Ty Burrell as Buckingham gives the production some life, but he is bogged down by the predictable and static staging, which includes at the end some energetic if uninspired fight scenes choreographed by Rick Sordelet.

Richard III was not a nice fellow by anyone’s account, but he did have “the vision thing” down—put aside for the moment that it was demonic and self-serving. It’s a shame that DuBois has so fallen short on vision, creating a kind of theatrical entropy and a confirmation of Yeats’ observation that without guidance, things really do fall apart.

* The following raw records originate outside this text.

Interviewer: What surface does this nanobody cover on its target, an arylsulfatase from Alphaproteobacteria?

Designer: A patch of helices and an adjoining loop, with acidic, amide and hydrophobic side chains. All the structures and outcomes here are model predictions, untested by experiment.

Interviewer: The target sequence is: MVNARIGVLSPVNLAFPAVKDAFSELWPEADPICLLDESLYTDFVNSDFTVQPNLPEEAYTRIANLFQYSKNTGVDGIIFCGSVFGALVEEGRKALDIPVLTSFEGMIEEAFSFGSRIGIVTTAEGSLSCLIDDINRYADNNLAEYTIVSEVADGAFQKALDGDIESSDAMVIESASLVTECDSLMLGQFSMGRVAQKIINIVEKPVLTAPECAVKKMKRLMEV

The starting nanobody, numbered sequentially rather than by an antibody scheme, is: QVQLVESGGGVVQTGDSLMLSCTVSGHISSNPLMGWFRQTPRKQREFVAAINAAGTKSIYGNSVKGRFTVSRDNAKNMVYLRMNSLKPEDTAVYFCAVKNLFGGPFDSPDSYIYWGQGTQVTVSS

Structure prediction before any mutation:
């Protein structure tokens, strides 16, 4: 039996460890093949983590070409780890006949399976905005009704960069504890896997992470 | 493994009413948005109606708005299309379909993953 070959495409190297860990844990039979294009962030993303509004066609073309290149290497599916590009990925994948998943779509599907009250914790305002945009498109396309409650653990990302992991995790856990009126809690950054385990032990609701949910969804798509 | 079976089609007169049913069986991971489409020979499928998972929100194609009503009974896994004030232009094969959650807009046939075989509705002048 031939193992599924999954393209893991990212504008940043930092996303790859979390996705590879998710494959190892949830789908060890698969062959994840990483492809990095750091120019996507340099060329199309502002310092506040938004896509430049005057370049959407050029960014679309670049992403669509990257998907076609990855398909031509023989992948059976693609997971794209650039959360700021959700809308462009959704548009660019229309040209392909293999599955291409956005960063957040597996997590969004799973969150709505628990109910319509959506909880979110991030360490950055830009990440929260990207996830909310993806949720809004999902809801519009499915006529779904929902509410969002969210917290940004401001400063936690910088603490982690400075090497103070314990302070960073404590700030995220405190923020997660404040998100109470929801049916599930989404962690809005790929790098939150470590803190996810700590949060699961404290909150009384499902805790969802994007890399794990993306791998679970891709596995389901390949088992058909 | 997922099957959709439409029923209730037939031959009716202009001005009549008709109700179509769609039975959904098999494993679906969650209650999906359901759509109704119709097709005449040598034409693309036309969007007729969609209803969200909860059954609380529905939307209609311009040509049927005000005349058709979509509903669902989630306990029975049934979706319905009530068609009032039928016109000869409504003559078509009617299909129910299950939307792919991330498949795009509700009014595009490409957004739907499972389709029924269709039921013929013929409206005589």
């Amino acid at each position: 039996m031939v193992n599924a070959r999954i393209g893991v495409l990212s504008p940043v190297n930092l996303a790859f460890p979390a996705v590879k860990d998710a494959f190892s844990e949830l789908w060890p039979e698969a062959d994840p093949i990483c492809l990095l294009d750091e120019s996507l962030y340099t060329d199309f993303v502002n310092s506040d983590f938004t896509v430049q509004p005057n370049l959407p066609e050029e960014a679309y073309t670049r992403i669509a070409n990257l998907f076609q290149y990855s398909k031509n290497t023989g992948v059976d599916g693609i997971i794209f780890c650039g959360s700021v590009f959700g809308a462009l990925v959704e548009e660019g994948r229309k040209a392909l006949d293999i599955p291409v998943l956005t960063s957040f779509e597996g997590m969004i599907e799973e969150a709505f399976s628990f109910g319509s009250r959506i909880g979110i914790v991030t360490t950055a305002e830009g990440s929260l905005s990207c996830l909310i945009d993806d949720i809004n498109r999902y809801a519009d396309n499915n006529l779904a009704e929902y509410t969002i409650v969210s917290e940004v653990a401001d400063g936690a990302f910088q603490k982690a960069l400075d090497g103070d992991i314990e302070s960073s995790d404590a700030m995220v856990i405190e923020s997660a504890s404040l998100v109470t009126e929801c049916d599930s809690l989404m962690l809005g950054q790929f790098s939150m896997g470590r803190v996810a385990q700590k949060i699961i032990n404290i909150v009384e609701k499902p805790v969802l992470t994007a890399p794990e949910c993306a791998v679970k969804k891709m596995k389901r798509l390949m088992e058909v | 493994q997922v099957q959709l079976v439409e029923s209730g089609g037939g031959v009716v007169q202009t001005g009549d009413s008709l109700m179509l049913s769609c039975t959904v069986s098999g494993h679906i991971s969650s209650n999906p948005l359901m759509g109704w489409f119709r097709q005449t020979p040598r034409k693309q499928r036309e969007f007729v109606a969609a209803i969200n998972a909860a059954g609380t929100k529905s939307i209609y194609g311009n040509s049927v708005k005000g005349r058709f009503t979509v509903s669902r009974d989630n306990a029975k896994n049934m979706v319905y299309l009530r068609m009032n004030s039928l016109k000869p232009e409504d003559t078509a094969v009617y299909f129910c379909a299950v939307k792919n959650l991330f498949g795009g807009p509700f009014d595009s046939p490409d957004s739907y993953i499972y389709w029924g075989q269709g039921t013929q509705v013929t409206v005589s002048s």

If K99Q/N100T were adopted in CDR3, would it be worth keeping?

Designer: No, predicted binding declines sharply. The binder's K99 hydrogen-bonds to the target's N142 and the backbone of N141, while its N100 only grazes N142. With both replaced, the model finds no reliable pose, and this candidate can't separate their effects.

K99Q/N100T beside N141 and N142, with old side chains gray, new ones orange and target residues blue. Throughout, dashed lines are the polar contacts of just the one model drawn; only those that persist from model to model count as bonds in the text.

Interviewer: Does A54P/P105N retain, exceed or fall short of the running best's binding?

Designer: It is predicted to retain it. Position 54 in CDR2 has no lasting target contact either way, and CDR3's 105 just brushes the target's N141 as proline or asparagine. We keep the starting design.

Things fall apart in the plays of Bryony Lavery, only they tend to be the characters rather than the productions. Her new play “Last Easter,” is no exception. As with last year’s “Frozen,” Lavery’s characters here come up against what would seem to be insurmountable tragedy and must continue to live—untimely death from cancer as compared to child abuse and murder in “Frozen.” In her plays, death is easy; it’s living that takes guts.

June is a lighting designer who is in second stage cancer. Her friends, Lean, a prop designer Joy an over-the-top actress, and Gash a gay performance artist are all, suffice it to say, masters of illusion—and self-delusion—and are vastly more at home in the “let’s pretend” world of the theater than in dealing with real life.

The brilliant set by Hugh Landwehr reflects this. It is a giant prop closet, crammed with everything one needs to create the semblance of a life—but whose life and what to pull out of it? That’s the question asked of each of the characters. Unfortunately, there is no salvation to be gained in the prop room, whether drowned in alcohol or even interpreted through the great Judy Garland, and even the trip to Lourdes turns out to be more of a performance––even if also a penance––than a cure. What Lavery exposes are our coping mechanisms, our desires to cling to something that will be sturdy and lasting, and yet none of the characters finds the peace each is seeking until able to let go.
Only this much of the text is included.